Но Григорий Семенович Р. не собака и не котенок. Ей жаль его, она видит и понимает, как непроста его жизнь. К тому же он пережил страшное предательство.
Но и она не монашка и не сестра милосердия.
Однако это, увы, была не последняя их встреча. Маруся оказалась не только жалостливой, но и настойчивой. Провожания тянулись довольно долго, на Новый год Маруся страдала, представляя, как бедный Р. грустит в одиночестве. Тосковала она и все каникулы, даже отказалась поехать с отцом и Асей в пансионат.
А после каникул Григорий Семенович на занятия не явился. В деканате сообщили, что он заболел.
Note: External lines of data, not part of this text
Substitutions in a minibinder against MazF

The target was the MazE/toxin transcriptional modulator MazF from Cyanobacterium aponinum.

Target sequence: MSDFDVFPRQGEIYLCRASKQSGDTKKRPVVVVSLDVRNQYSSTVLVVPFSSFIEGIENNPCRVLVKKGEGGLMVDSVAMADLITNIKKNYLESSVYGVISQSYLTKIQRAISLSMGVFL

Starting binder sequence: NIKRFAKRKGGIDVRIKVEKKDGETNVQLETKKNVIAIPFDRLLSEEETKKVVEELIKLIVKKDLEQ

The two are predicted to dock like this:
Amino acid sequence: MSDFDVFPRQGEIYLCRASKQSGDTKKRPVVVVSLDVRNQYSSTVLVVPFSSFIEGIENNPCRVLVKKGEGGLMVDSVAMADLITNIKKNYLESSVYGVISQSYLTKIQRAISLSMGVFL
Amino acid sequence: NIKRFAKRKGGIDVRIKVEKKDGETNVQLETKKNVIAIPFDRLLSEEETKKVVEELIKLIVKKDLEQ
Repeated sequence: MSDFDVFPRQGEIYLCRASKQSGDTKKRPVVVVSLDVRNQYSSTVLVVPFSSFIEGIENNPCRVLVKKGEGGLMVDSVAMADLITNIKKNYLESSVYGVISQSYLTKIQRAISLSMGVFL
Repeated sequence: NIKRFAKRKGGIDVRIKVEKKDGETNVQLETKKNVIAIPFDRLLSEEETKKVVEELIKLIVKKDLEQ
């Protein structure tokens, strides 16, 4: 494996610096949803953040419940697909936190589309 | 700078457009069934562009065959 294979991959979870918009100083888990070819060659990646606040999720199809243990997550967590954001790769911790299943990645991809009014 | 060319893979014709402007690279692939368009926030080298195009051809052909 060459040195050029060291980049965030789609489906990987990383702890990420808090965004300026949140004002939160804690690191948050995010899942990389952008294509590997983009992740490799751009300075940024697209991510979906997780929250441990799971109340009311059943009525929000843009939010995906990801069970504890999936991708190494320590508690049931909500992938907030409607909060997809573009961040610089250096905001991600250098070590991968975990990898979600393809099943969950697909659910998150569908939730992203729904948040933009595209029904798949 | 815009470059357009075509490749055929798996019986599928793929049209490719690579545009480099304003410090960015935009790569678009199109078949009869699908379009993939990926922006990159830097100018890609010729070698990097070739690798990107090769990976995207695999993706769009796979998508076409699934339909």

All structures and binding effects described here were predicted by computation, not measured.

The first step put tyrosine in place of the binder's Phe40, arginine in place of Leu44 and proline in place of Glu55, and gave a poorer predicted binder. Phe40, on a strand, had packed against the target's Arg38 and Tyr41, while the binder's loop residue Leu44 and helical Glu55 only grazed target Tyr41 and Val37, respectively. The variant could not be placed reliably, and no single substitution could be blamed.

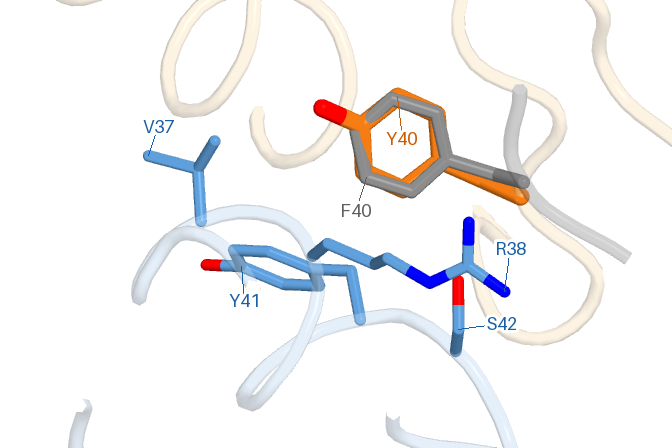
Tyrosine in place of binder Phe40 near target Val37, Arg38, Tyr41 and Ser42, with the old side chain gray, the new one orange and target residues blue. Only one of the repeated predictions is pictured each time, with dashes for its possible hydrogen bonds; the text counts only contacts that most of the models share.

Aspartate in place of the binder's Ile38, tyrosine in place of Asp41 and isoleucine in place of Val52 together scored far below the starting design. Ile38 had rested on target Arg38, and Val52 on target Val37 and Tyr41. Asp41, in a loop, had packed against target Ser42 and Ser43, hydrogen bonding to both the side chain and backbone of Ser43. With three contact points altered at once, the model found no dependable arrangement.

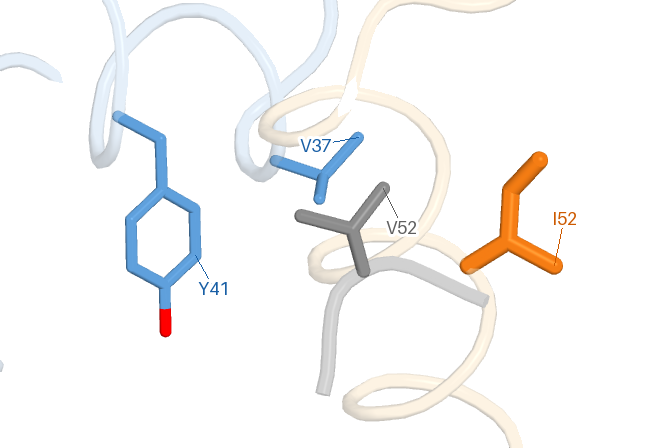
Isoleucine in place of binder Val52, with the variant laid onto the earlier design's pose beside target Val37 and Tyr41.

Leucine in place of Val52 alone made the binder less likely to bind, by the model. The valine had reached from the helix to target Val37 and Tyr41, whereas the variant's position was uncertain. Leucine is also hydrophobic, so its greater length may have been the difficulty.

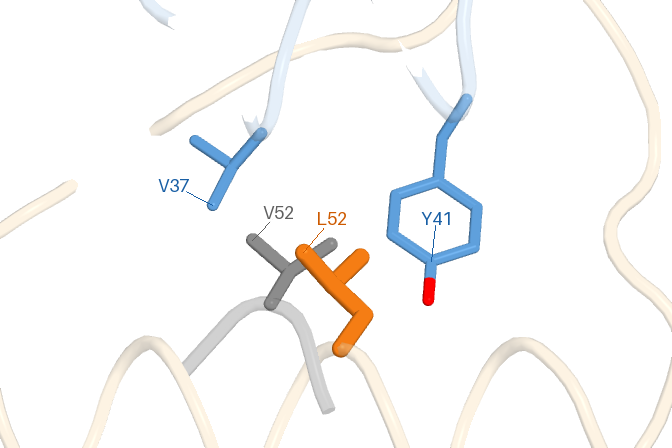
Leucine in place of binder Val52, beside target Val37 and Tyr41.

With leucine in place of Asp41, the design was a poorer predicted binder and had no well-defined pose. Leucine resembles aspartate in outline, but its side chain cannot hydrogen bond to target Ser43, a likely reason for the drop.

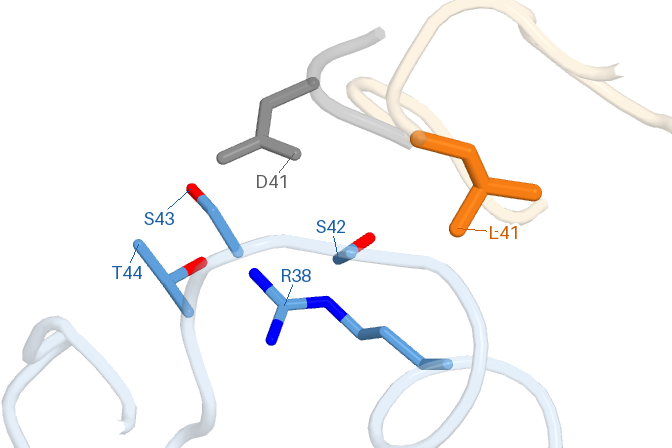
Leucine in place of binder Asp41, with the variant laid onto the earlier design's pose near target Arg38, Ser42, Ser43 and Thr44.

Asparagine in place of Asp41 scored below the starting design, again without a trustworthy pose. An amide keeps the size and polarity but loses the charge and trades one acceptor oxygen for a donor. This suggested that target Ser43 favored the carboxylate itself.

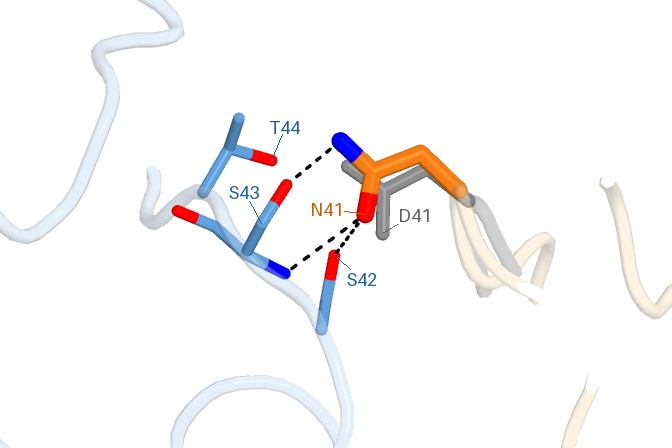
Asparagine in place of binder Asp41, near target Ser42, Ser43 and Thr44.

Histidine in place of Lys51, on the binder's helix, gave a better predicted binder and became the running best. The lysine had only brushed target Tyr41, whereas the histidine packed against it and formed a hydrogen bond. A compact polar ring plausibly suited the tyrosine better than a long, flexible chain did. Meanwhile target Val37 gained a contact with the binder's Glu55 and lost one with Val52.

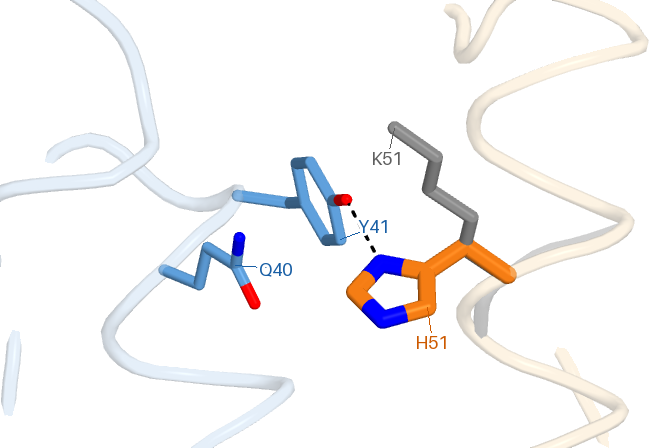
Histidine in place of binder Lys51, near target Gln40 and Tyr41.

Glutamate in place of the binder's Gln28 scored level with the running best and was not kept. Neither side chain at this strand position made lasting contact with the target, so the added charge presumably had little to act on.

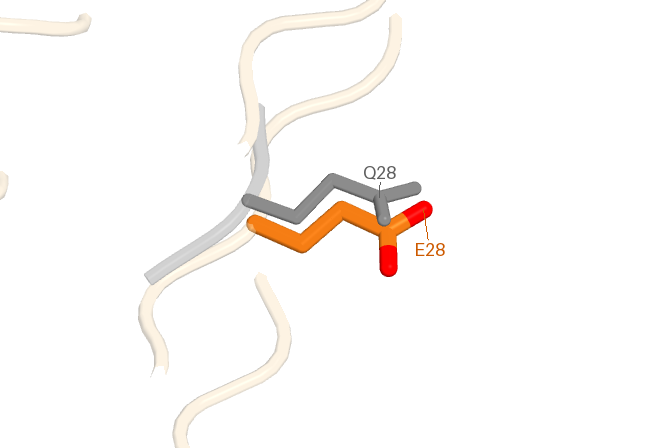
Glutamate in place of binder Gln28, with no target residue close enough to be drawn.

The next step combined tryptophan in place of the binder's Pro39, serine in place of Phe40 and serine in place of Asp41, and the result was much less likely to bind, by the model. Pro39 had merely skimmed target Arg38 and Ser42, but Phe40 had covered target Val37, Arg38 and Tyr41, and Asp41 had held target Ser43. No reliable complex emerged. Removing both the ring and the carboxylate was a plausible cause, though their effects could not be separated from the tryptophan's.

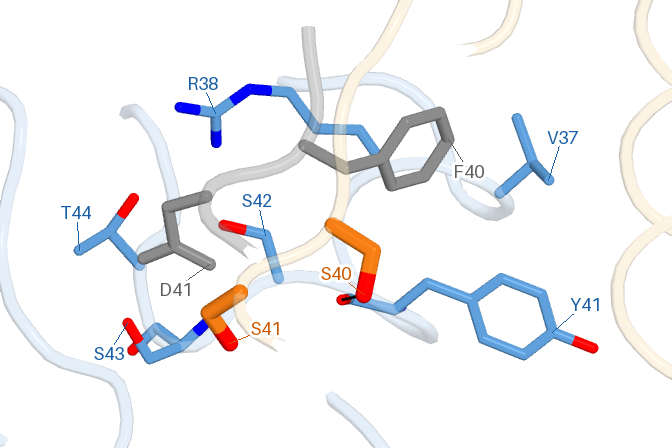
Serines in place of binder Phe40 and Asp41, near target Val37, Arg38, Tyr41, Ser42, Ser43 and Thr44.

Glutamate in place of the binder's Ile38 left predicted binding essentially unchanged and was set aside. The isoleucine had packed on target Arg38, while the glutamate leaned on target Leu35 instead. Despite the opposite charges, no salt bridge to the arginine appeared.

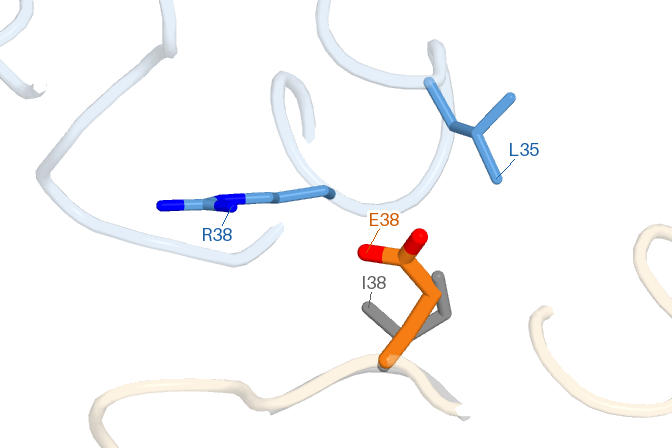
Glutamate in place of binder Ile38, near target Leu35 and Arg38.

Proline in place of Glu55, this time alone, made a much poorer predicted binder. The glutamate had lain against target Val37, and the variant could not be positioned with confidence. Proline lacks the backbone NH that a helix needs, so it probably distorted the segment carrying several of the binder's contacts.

И тут Мария Ниточкина проявила поразительную, несвойственную, как всем казалось, настойчивость, вытребовав в кадрах адрес доцента под предлогом «проведать больного и одинокого человека, к тому же прекрасного и всеми любимого преподавателя». В кадрах и деканате удивились, но не возразили – а ведь студентка права. Григорий Семенович человек одинокий, к тому же инвалид второй группы. Навестить его все равно придется, вот только навещать никому не хотелось, у всех дела и заботы. А эта девица-активистка сама вызвалась – ну и отлично! Пусть едет в это Чертаново к черту на рога – ведь не зря его так назвали!